Voltamos pra casa, em casa esqueci de tirar a maquiagem do olho, do rosto, nem tirei a lente, dormi do jeito que cheguei… Resultado: Acordei o satanás! Eu vou ser sincera com vocês, bee’s, pra casar comigo tem que ter muito amor no coração, porque tem dias que eu acordo parecendo aqueles zumbis do Walking Dead, na moral, mamãe acordou mais cedo pra beber água e quase enfartou quando me viu saindo do banheiro.

Só passo um batom e saio

Domingo acordei com fogo na perereca, tinha que sair de qualquer jeito. Marquei com Anwar de bebermos na pracinha de Cogayral, compramos duas Cantinas das Trevas e lá ficamos vendo a vida passar. Me deu vontade de fazer xixi, fomos andando até o postinho, quando chegamos lá, quem a gente encontra? REX & cia.

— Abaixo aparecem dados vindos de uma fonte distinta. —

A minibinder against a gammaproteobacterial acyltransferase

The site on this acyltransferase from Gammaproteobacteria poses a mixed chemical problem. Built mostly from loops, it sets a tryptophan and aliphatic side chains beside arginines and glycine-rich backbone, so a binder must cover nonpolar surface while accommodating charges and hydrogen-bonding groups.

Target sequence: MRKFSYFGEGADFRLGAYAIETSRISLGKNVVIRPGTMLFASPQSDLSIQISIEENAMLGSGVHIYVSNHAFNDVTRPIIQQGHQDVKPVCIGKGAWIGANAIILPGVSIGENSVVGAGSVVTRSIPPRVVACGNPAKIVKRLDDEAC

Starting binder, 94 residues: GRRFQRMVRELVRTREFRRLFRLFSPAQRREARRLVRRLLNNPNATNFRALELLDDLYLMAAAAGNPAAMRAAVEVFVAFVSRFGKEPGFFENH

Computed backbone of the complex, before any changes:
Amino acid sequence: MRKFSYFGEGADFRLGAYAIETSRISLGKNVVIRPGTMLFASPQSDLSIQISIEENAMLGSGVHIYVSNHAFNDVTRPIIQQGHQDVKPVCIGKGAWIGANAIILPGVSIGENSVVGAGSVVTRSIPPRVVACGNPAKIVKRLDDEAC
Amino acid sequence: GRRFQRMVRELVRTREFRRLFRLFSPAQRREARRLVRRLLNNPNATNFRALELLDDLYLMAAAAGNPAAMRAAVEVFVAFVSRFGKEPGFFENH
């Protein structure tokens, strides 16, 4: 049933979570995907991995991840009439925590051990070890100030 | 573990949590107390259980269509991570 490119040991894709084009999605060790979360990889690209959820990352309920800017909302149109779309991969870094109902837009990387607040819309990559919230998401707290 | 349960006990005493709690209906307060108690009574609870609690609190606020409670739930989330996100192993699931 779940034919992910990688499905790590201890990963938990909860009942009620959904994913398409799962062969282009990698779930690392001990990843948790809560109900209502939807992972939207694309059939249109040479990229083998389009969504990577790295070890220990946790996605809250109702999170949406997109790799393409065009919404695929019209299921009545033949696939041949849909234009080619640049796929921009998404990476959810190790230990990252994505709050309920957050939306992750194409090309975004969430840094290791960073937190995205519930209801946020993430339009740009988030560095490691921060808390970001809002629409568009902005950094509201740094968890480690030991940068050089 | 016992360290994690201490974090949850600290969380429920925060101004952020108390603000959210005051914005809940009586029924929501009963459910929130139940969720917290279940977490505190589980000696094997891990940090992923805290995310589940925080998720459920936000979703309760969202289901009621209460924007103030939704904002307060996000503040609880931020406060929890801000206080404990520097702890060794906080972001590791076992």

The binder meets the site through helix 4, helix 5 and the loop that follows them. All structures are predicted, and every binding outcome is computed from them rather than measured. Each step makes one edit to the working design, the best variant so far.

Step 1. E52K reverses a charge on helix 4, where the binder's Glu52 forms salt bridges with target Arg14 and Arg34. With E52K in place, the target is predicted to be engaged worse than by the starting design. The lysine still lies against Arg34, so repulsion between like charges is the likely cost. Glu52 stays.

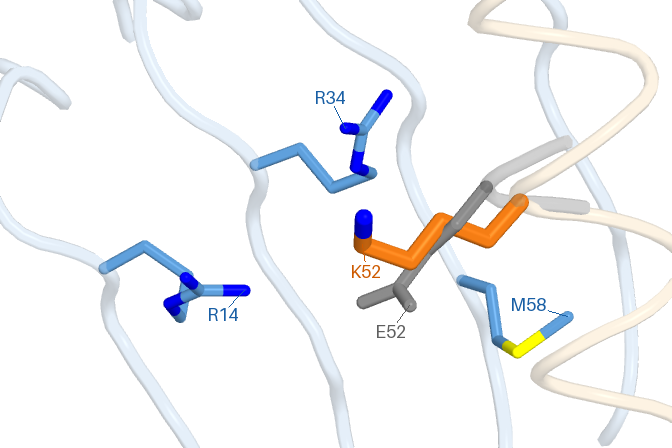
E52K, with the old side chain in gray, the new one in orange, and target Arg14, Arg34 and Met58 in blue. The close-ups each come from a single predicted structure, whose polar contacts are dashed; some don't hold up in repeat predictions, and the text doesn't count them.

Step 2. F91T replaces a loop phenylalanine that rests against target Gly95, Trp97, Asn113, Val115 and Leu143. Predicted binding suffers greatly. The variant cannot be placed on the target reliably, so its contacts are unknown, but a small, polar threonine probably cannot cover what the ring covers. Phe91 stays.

Já sentamos, bebemos mais, e dali fomos para o 20 Te Cantar, é, aquele karaokê de Gaivotas. Cantei uma musiquinha e fui lá fora fumar, aí que vem o grande bafo.

Perto do banheiro tinha uma mesa com um cara bem mais velho e uma mulher nova, eu, inocentemente, pensei: “ah, que legal, pai e filha bebendo juntos!”.

De repente surgiu uma negona, de umas 7 arrobas, lá no portão, com fogo nas ventas e apertando o passo em direção à mesa do “pai e filha”.

A negona catou a menina pelos cabelos e puxou tanto que eu pensei que fosse arrancar o couro. Derrubou mesa, xingou de vagabunda, piranha, quebrou o casco, e logo todo mundo percebeu: O véio não tava com a filha, mas sim com a AMANTE!

Eu fiquei louca! Já tinha se tornado meu lugar preferido, e ainda começaram a cantar Whitney Houston lá dentro, pronto, me derreti.

Tomamos nosso rumo pra casa do pessoal amigo do Rex, porque o Rex mesmo já tinha vazado há horas. Pegamos um táxi, e dentro do táxi estávamos falando sobre pinto pequeno, que eu achava uma falta de respeito o boy aparecer com o pênis do tamanho de um dedo polegar e tal. O taxista se exaltou e falou: “O homem não é feito pra dar prazer, é feito para se reproduzir”… Silêncio sepulcral, mas como a Max não vale nada, soltou:

– Oi? Só pra se reproduzir? Mas ele sente prazer se reproduzindo, e o prazer da mulher?

– Isso você só pode reclamar com deus.

– Uhum, tá boa, muito machista de sua parte super-valorizar seu orgasmo em detrimento do prazer da mulher, como se ela fosse um depósito de porra.

Mas na verdade mesmo eu queria dizer: “O PAU PEQUENO SE DOEU”.

Bebemos na casa do pessoal e voltamos pra casa… os detalhes sórdidos desse “voltamos pra casa” eu prefiro deixar em off para preservar o pouco de dignidade que me resta em Vitorinha.